Electric multiple unit of Odakyu Electric Railway

The Odakyu 2000 series (小田急2000形, Odakyū 2000-gata) is a commuter electric multiple unit (EMU) train operated by the private railway operator Odakyu Electric Railway in the Tokyo area of Japan since March 1995.

Nine 8-car sets in total were manufactured between 1995 and 2001 in three batches. The design was based on the earlier 1000 series sets, with most of the passenger doors widened from 1300 to 1600 mm to help reduce station dwell times.

==Formation==
As of 1 April 2015, the fleet consisted of nine 8-car sets, 2051 to 2059, formed as follows with four motored (M) cars and four unpowered trailer (T) cars. Car 8 is at the Shinjuku end.

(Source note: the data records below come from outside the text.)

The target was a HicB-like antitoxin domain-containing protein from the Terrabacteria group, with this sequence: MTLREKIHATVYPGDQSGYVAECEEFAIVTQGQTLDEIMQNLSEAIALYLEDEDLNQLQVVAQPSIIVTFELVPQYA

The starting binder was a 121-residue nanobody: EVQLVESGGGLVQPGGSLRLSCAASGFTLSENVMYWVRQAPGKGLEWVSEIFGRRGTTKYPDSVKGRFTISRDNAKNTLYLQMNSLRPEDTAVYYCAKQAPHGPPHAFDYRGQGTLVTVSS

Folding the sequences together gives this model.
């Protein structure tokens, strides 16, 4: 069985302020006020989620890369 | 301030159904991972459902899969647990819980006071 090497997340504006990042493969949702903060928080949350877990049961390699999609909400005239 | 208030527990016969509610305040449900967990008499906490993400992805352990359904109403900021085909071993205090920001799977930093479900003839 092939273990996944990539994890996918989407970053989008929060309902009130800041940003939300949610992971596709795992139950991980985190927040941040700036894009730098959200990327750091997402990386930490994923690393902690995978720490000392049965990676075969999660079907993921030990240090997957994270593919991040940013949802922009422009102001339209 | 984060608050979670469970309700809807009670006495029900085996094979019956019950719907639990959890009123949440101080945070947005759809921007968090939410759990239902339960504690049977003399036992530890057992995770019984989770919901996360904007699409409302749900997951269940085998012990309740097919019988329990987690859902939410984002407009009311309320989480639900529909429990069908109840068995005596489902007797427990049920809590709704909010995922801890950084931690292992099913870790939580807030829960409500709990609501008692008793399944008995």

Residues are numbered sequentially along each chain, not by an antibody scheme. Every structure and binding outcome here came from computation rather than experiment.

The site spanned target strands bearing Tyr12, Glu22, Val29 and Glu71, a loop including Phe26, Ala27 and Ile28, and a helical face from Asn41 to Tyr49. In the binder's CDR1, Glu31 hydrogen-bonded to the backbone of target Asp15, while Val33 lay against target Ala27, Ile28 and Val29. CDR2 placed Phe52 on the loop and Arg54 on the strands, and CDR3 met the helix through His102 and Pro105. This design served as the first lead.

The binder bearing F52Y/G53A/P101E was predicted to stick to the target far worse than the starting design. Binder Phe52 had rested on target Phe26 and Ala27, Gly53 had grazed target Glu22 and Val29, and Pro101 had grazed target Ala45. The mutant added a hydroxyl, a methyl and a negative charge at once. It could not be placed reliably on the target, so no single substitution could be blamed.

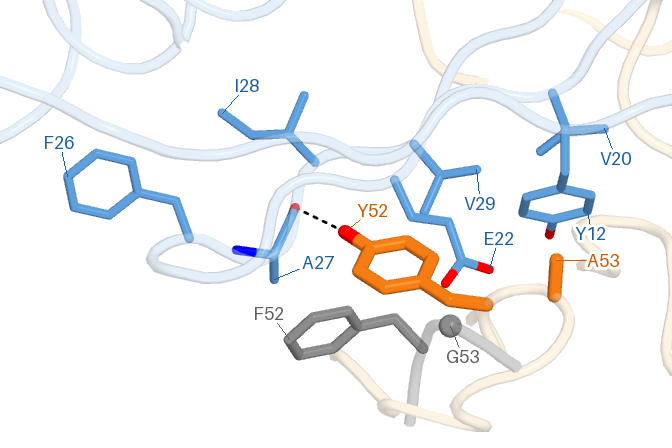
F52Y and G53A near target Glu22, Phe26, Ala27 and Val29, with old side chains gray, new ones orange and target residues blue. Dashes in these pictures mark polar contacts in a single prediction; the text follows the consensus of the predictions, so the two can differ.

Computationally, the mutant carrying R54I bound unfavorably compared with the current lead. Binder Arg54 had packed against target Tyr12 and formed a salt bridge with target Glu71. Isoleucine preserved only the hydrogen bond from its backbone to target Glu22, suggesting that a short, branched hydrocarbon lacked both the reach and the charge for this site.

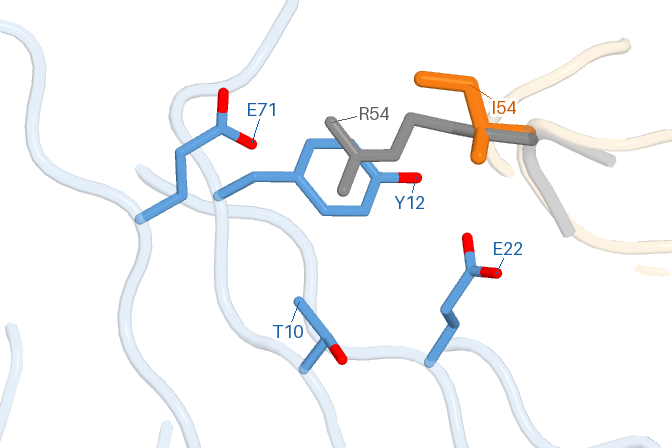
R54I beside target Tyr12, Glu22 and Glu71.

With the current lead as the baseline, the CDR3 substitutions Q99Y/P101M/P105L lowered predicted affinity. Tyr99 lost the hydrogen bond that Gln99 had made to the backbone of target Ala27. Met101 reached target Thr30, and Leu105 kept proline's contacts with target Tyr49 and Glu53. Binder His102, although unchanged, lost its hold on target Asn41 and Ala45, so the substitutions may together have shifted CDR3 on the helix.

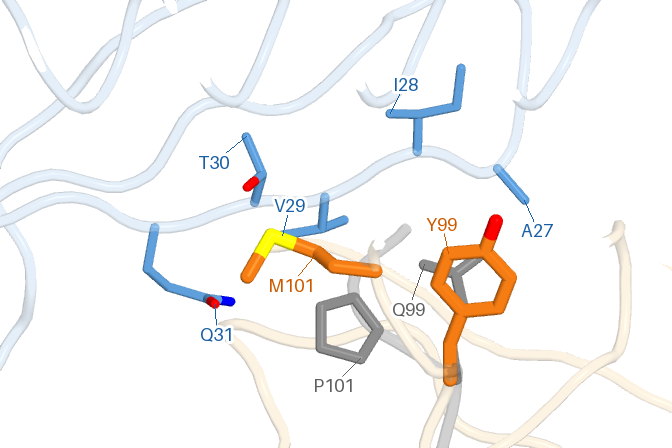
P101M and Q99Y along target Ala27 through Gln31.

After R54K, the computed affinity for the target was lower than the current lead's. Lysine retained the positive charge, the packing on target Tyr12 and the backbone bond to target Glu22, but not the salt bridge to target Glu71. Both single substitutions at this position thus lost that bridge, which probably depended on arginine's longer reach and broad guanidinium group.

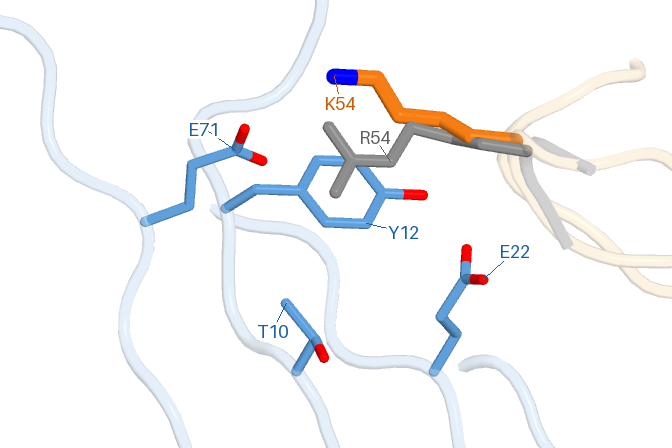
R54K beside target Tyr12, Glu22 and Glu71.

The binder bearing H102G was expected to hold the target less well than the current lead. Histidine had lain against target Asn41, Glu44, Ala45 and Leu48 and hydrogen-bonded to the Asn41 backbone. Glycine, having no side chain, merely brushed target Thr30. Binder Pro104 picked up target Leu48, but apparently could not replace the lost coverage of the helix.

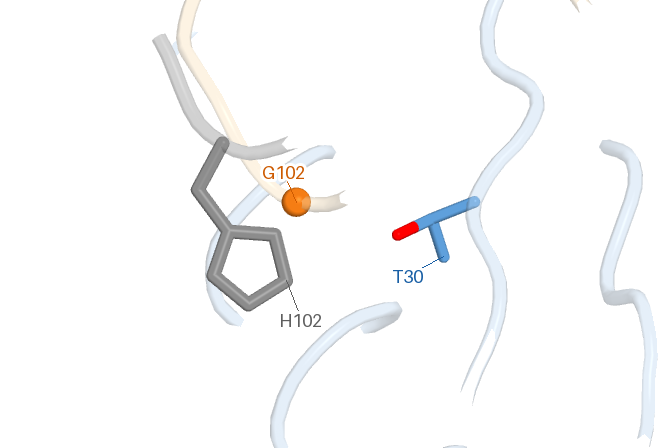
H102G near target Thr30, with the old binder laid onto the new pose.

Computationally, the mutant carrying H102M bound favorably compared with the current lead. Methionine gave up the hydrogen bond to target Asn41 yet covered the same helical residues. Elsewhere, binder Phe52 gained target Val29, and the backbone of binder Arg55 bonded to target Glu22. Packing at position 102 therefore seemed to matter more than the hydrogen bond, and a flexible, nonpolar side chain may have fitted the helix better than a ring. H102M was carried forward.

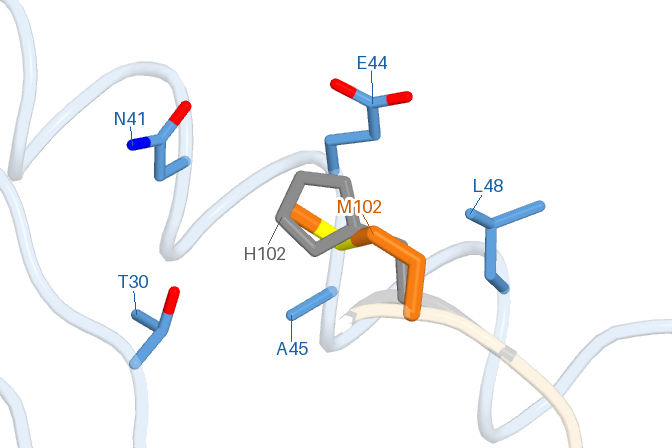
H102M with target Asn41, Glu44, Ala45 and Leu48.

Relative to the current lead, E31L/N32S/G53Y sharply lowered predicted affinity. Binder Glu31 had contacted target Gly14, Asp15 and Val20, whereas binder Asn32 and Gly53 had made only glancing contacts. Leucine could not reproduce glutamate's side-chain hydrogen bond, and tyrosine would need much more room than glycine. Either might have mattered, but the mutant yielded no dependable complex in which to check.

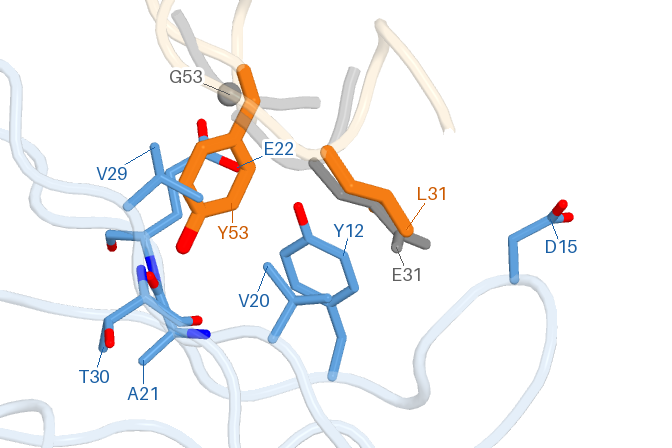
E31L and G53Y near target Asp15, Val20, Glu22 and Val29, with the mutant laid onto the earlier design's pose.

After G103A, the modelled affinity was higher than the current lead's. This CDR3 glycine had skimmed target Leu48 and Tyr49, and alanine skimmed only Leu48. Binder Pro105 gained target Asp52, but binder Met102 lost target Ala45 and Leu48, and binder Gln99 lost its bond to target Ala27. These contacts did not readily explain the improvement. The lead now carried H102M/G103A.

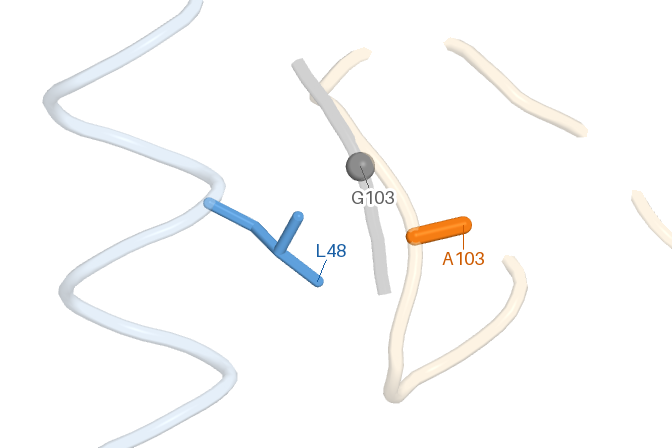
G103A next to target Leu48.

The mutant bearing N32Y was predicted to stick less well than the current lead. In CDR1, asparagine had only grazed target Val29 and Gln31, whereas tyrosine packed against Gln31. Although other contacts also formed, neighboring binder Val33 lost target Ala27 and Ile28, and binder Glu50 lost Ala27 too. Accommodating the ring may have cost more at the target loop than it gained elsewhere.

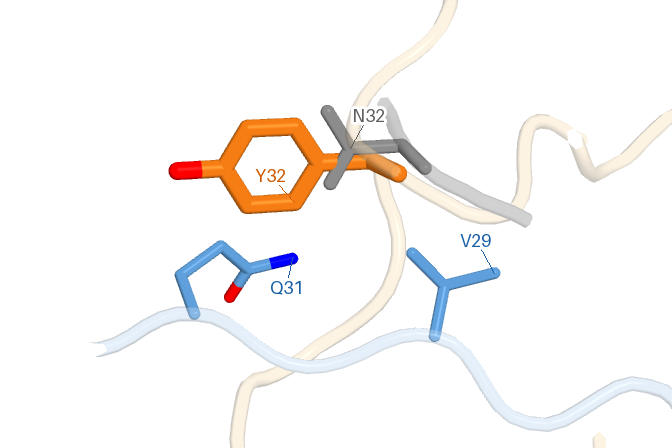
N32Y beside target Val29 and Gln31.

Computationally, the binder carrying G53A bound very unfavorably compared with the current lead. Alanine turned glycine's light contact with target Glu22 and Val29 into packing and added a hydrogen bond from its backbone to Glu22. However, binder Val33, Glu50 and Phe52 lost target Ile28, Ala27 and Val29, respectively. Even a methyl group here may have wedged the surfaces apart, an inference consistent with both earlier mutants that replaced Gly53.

| Car No. | 1 | 2 | 3 | 4 | 5 | 6 | 7 | 8 |
|---|---|---|---|---|---|---|---|---|
| Designation | Tc2 | M5 | M4 | T2 | T1 | M2 | M1 | Tc1 |
| Numbering | 2450 | 2400 | 2300 | 2250 | 2150 | 2100 | 2000 | 2050 |

- Cars 2, 3, and 6, are each equipped with one single-arm pantograph.
- The door closest to the driver's cab of both lead cars is (1300 mm) wide, while the rest are (1600 mm) wide.
- The end cars, 1 and 8, have a wheelchair space.
- Car 2 is designated as a mildly-air-conditioned car.

==History==
The trains were delivered between January 1995 and April 2001, with the first trains entering revenue service on 8 March 1995. These sets are only used for Local services.

In 2009, set 2052 received full-colour LED destination displays.

Set 2051 received an altered blue waistline stripe in 2012. As of October 2024, the revised colour scheme has been applied to the entire 2000 series fleet except for set 2059.

==Build details==
The build histories for the fleet are as follows.

| Batch | Set No. | Delivery date |
| 1 | 2051 | January 1995 |
| 2052 | March 1995 |
| 2 | 2053 | June 1998 |
| 3 | 2054 | October 2000 – April 2001 |
2055
2056
2057
2058
2059

==In popular culture==
The Odakyu 2000 series is featured as a player-driveable train in the Microsoft Train Simulator computer game.